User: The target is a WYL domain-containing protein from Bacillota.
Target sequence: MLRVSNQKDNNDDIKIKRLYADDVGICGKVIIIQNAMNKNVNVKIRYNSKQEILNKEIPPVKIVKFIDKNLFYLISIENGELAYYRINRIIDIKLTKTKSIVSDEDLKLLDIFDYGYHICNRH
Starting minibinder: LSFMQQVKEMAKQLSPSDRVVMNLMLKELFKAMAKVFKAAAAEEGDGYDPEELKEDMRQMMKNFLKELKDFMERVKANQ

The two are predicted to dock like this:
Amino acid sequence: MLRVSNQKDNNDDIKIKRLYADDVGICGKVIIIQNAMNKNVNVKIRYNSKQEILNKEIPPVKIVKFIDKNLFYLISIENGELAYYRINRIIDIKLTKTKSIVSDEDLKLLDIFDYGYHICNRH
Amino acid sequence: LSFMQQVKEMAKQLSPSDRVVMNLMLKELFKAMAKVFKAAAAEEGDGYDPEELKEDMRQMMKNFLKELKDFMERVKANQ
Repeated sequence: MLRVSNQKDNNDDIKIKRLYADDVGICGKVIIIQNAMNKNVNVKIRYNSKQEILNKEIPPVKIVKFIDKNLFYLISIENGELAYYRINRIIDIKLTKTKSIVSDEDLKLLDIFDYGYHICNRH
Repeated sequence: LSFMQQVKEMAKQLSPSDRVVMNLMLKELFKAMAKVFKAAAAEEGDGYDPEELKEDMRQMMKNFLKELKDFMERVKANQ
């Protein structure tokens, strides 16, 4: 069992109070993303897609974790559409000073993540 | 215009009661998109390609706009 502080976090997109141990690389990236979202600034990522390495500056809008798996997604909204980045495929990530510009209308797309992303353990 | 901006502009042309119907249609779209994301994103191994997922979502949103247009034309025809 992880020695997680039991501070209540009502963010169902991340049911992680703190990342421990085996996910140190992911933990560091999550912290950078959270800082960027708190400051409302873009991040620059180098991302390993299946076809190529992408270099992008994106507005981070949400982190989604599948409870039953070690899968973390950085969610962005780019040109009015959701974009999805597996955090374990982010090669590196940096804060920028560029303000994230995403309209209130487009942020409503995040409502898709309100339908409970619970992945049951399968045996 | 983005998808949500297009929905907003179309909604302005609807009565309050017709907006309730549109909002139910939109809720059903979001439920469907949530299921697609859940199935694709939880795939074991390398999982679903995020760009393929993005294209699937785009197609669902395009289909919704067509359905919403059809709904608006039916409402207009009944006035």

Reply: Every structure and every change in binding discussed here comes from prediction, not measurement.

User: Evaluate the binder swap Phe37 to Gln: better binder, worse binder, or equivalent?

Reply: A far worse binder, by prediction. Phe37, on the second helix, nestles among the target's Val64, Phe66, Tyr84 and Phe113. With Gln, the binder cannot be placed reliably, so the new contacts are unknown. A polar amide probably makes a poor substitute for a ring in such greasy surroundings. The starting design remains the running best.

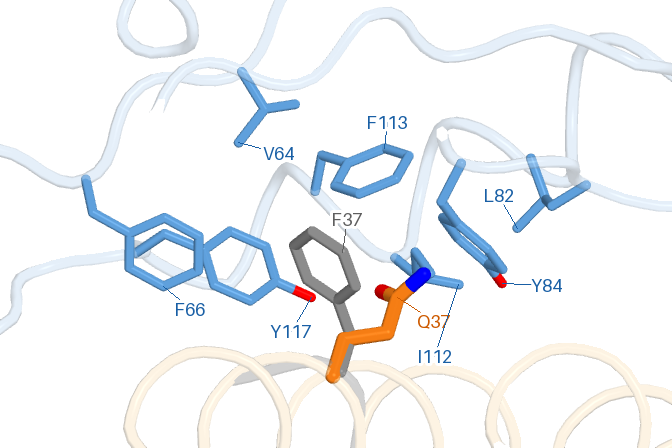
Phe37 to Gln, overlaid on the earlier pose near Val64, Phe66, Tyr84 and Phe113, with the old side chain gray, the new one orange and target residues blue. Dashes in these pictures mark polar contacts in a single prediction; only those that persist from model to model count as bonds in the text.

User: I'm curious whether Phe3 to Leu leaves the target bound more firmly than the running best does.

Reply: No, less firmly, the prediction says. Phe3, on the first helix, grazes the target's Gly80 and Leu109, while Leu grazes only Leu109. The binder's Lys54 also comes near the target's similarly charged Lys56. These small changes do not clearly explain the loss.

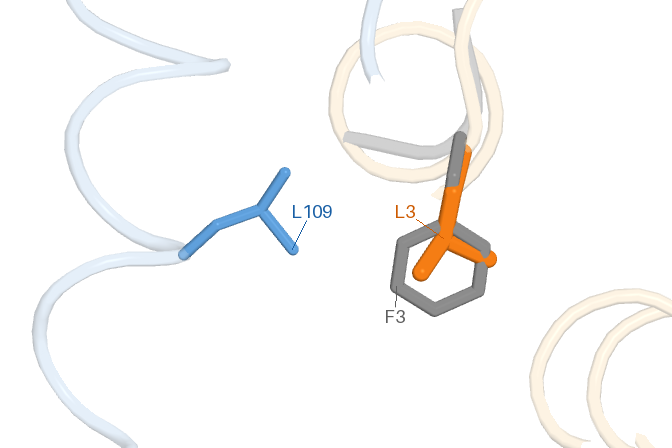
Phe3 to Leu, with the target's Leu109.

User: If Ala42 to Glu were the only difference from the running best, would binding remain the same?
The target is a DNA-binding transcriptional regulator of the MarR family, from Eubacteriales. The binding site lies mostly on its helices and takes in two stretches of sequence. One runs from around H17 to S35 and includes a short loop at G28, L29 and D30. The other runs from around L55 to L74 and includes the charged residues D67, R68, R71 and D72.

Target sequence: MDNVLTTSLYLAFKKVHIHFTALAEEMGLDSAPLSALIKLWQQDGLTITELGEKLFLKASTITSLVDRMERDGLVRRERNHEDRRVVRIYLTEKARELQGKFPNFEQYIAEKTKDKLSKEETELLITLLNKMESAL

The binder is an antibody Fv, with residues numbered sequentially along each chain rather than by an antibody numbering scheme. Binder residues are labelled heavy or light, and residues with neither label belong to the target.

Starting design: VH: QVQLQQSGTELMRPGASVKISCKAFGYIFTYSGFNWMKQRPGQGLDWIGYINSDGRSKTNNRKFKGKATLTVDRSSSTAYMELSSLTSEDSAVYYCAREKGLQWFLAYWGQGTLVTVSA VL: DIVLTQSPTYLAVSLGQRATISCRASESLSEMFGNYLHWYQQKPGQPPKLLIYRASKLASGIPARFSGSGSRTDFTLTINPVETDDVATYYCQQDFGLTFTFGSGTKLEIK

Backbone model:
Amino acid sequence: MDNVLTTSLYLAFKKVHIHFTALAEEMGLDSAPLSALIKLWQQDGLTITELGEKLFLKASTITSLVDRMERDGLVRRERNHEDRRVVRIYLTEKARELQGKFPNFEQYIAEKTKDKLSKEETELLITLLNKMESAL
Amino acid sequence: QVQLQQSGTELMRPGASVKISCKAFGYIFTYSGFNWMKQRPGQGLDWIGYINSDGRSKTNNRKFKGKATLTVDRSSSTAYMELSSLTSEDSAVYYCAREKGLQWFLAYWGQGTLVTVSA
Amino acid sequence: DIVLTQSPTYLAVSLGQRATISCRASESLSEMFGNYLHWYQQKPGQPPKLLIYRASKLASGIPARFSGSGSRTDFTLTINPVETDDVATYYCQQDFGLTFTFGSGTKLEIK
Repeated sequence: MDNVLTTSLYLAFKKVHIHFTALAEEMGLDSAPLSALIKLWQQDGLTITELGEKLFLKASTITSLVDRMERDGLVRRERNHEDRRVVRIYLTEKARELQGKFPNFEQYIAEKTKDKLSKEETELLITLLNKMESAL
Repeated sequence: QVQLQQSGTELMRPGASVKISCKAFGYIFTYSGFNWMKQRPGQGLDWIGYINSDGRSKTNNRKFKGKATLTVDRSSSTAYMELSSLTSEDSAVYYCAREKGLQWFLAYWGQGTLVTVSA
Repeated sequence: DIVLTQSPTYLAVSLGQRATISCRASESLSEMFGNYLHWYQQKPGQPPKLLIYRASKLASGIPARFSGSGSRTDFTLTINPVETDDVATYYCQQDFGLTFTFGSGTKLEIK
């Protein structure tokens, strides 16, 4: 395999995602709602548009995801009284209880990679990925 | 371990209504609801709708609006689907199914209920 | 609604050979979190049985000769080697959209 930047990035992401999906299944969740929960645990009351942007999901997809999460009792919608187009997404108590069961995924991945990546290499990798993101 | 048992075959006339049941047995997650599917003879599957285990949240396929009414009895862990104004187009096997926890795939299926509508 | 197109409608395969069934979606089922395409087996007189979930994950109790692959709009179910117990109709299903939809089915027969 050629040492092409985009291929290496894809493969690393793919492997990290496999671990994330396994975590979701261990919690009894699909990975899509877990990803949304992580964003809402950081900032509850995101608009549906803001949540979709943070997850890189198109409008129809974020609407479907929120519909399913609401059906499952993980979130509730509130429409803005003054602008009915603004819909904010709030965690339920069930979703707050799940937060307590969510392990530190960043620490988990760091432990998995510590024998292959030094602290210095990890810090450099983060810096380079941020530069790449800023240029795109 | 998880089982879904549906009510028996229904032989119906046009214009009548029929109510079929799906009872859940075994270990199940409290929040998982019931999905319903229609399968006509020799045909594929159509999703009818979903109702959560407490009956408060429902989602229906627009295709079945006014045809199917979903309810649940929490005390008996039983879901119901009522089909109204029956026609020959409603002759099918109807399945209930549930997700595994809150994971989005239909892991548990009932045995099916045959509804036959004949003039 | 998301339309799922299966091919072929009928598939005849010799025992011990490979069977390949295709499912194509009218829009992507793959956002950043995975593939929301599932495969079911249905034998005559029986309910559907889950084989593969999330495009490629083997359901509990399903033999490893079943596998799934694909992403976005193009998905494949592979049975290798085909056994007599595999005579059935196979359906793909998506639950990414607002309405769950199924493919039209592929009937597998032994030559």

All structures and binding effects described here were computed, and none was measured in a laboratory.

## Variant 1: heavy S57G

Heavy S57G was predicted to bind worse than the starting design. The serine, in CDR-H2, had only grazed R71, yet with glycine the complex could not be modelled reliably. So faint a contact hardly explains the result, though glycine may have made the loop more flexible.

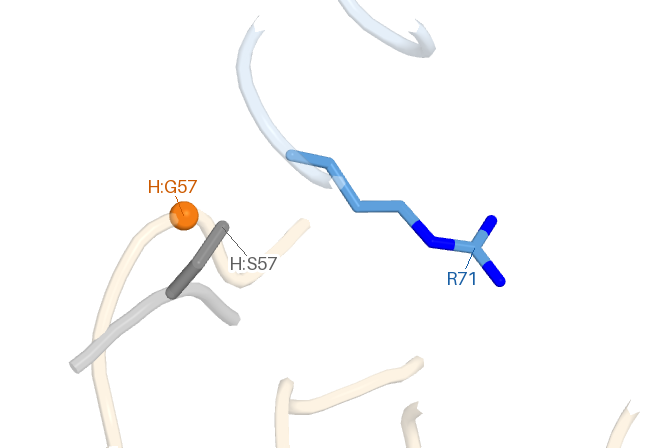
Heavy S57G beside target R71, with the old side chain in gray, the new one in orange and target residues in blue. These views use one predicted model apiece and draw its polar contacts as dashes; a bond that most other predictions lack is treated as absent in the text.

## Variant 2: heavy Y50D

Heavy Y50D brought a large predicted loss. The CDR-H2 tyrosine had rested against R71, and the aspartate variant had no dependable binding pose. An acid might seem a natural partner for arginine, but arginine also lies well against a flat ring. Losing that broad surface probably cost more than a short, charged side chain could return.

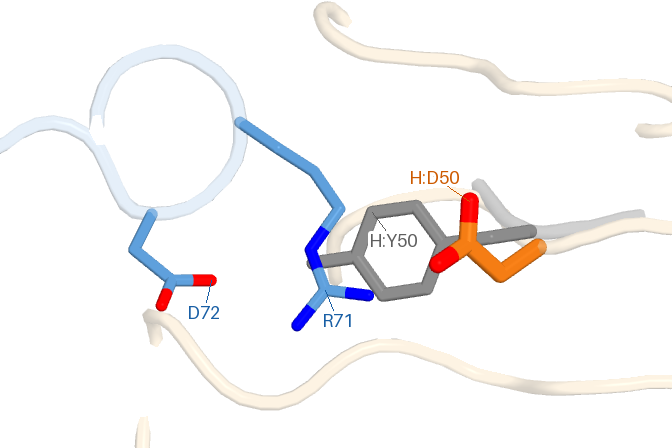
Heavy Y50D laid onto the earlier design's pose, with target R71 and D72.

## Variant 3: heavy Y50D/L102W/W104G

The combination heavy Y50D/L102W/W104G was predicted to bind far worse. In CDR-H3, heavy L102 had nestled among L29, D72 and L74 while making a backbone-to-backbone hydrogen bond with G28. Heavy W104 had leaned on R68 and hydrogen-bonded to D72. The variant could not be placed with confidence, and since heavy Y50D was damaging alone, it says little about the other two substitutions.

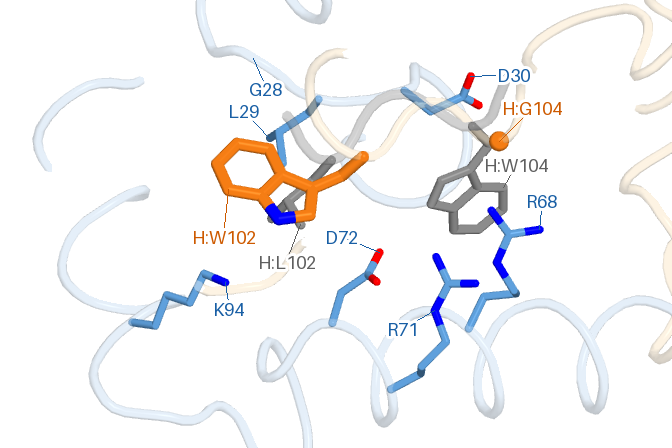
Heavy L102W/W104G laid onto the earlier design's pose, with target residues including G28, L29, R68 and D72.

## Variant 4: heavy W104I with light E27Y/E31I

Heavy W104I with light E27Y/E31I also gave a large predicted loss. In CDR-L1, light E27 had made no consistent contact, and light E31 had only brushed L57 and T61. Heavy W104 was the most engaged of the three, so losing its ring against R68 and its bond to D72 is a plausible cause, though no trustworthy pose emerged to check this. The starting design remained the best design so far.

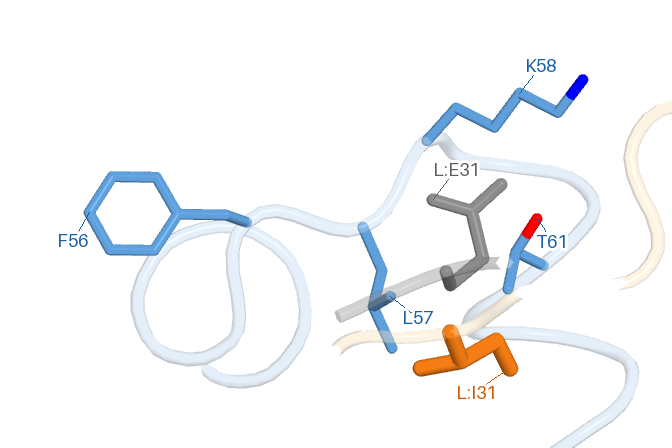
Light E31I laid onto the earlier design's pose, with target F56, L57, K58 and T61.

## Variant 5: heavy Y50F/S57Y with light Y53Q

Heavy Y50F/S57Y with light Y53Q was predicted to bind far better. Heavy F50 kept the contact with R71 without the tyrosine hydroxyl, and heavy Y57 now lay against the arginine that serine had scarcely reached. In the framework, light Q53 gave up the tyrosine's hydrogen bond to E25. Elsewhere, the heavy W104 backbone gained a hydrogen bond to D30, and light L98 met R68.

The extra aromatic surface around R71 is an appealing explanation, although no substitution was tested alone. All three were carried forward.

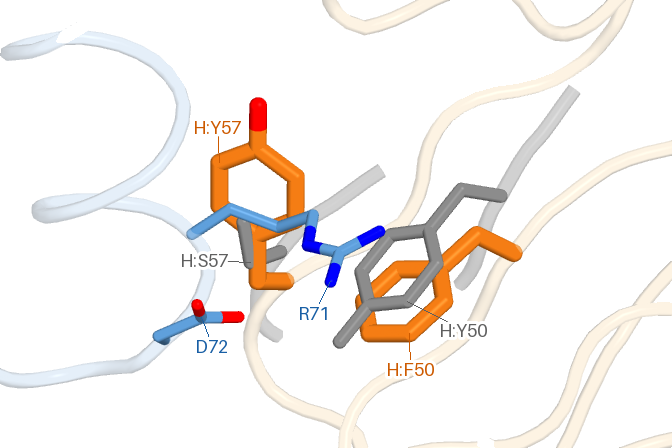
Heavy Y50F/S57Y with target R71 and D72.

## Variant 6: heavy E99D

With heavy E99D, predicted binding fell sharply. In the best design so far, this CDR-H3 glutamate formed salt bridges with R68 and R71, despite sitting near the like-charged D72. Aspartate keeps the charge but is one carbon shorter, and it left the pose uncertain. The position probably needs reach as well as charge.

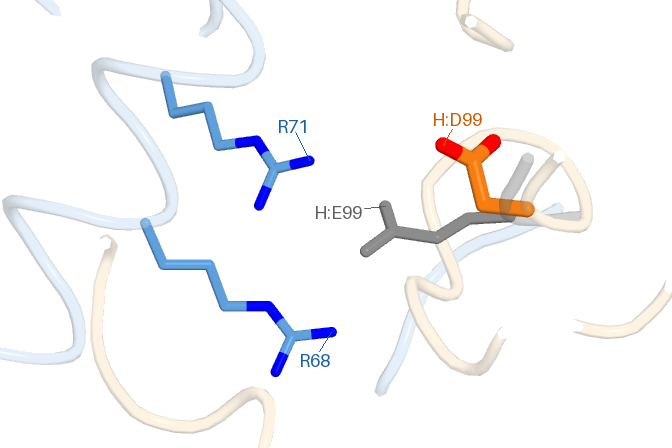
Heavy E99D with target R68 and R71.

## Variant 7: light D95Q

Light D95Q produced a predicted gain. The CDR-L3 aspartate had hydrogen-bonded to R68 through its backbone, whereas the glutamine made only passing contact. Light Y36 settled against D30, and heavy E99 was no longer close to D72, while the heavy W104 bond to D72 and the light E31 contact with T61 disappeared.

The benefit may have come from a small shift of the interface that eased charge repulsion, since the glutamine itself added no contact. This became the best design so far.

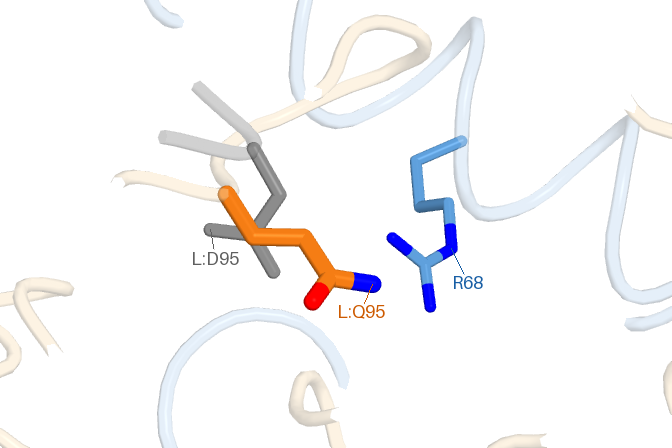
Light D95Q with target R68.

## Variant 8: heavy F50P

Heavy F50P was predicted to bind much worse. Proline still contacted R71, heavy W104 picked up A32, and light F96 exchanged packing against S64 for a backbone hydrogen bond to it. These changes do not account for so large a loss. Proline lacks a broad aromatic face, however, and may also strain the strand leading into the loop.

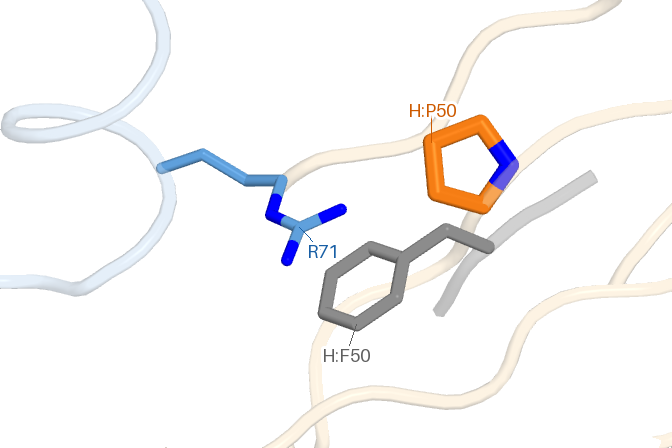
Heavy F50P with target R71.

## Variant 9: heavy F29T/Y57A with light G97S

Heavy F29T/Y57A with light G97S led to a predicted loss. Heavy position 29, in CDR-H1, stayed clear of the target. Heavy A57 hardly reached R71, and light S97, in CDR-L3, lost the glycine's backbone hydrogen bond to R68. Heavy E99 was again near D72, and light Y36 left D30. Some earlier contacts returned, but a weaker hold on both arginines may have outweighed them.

■ Work to be completed: Show every line of the entries above where the word "LSFMQQVKEMAKQLSPSDRVVMNLMLKELFKAMAKVFKAAAAEEGDGYDPEELKEDMRQMMKNFLKELKDFMERVKANQ" occurs.

■ Answer section:
Starting minibinder: LSFMQQVKEMAKQLSPSDRVVMNLMLKELFKAMAKVFKAAAAEEGDGYDPEELKEDMRQMMKNFLKELKDFMERVKANQ
Amino acid sequence: LSFMQQVKEMAKQLSPSDRVVMNLMLKELFKAMAKVFKAAAAEEGDGYDPEELKEDMRQMMKNFLKELKDFMERVKANQ
Repeated sequence: LSFMQQVKEMAKQLSPSDRVVMNLMLKELFKAMAKVFKAAAAEEGDGYDPEELKEDMRQMMKNFLKELKDFMERVKANQ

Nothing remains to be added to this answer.